1700+ (1.47GHz) at 1.1Ghz with a SLK-800a/u or SLK-900u might just run passively, and would certainly beat a P4 at 1.2GHz! A 1700+ might even work at normal speed with the SLK-900 passively cooling it.
...then maybe put it in a wooden box, maybe lined with mouse pads or rubber carpet padding stuff.
If you can get away with it, having machine *just* outside a door, so you can close the door and still use it. That will also cut down a lot of noise.

P4's are much easier to cool, an Athlon has a significantly lower surface area. So at the same wattage it's easier to disipitate power with a P4 than with an Athlon.

That being said, you'd have to have a massive heatsink and fan mechanism for the athlon, and seeing that most Athlon boards these days do not support mounting holes, i'd be hard up to devise a system to get it low enough. Remember, my goal is no moving parts.
Zalman makes some pretty massive ones...
That being said, if I was using the AthlonXP 1700+, I would unlock the multiplier and most probably bring it down to 6X100MHZ FSB for 600MHZ. Much easier to passivley cool.

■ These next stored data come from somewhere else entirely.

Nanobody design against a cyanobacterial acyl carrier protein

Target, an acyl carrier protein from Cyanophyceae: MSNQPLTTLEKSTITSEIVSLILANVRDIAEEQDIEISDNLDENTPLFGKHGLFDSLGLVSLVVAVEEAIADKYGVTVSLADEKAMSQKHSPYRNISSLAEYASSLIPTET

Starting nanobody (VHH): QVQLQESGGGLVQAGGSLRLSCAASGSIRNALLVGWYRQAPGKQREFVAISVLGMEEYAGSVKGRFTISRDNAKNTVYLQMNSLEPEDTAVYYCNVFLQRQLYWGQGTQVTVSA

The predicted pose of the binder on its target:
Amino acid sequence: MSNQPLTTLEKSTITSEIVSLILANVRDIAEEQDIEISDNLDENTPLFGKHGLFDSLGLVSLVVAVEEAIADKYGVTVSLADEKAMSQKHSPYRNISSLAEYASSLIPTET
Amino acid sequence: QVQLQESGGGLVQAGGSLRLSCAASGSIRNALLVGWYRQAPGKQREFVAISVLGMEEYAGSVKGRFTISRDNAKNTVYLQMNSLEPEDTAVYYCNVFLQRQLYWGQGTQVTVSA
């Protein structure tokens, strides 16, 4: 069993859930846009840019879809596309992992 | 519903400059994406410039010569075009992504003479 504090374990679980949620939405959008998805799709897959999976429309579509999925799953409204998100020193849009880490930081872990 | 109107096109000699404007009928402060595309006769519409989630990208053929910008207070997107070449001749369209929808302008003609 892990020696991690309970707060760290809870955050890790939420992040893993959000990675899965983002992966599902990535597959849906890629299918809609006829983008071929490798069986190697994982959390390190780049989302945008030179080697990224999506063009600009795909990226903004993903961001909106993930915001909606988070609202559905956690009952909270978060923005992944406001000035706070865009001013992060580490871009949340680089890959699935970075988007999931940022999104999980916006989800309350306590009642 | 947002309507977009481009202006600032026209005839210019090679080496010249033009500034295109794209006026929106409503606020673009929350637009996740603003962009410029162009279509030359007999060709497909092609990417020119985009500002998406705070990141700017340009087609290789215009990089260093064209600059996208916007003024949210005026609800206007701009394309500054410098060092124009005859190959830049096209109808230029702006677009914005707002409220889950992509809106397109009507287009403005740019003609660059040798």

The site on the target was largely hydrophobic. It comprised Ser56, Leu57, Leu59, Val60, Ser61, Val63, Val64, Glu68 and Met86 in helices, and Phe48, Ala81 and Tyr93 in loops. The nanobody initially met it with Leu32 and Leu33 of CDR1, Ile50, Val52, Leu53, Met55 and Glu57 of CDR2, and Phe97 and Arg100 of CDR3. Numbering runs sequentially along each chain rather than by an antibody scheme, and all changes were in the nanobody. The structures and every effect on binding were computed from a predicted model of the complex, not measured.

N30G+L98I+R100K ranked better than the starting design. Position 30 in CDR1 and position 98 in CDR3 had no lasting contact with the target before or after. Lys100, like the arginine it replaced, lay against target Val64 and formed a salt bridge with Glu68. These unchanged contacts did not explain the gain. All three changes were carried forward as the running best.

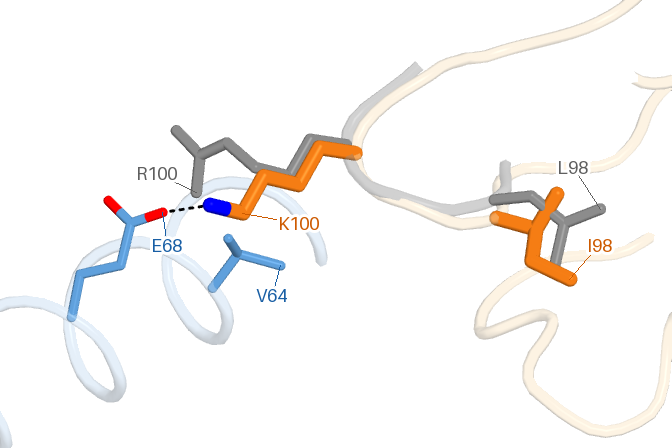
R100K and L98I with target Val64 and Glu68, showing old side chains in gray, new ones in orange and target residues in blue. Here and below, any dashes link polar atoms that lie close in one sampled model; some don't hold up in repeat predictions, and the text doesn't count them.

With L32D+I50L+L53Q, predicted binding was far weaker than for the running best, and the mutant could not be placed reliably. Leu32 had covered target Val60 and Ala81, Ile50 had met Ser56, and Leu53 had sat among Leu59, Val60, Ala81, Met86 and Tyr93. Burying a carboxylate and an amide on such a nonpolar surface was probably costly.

Then why not just go for a PIII, P4 Celeron or morgan-based Duron? A real P4 @1.2 just seems like an amazing waste.
BTW, for a cheap one, since performance is obviously not key, $68 gets you a reliable Athlon board w/ mounting holes (I'm speaking of course of my AK35GT2).
 
Cyrix @ 1Ghz runs like a Coppermine-E/Classic Athlon 600. VIA mobos are crap for pro audio. A Northwood @ 1.2Ghz will still outperform all coppermine P3's.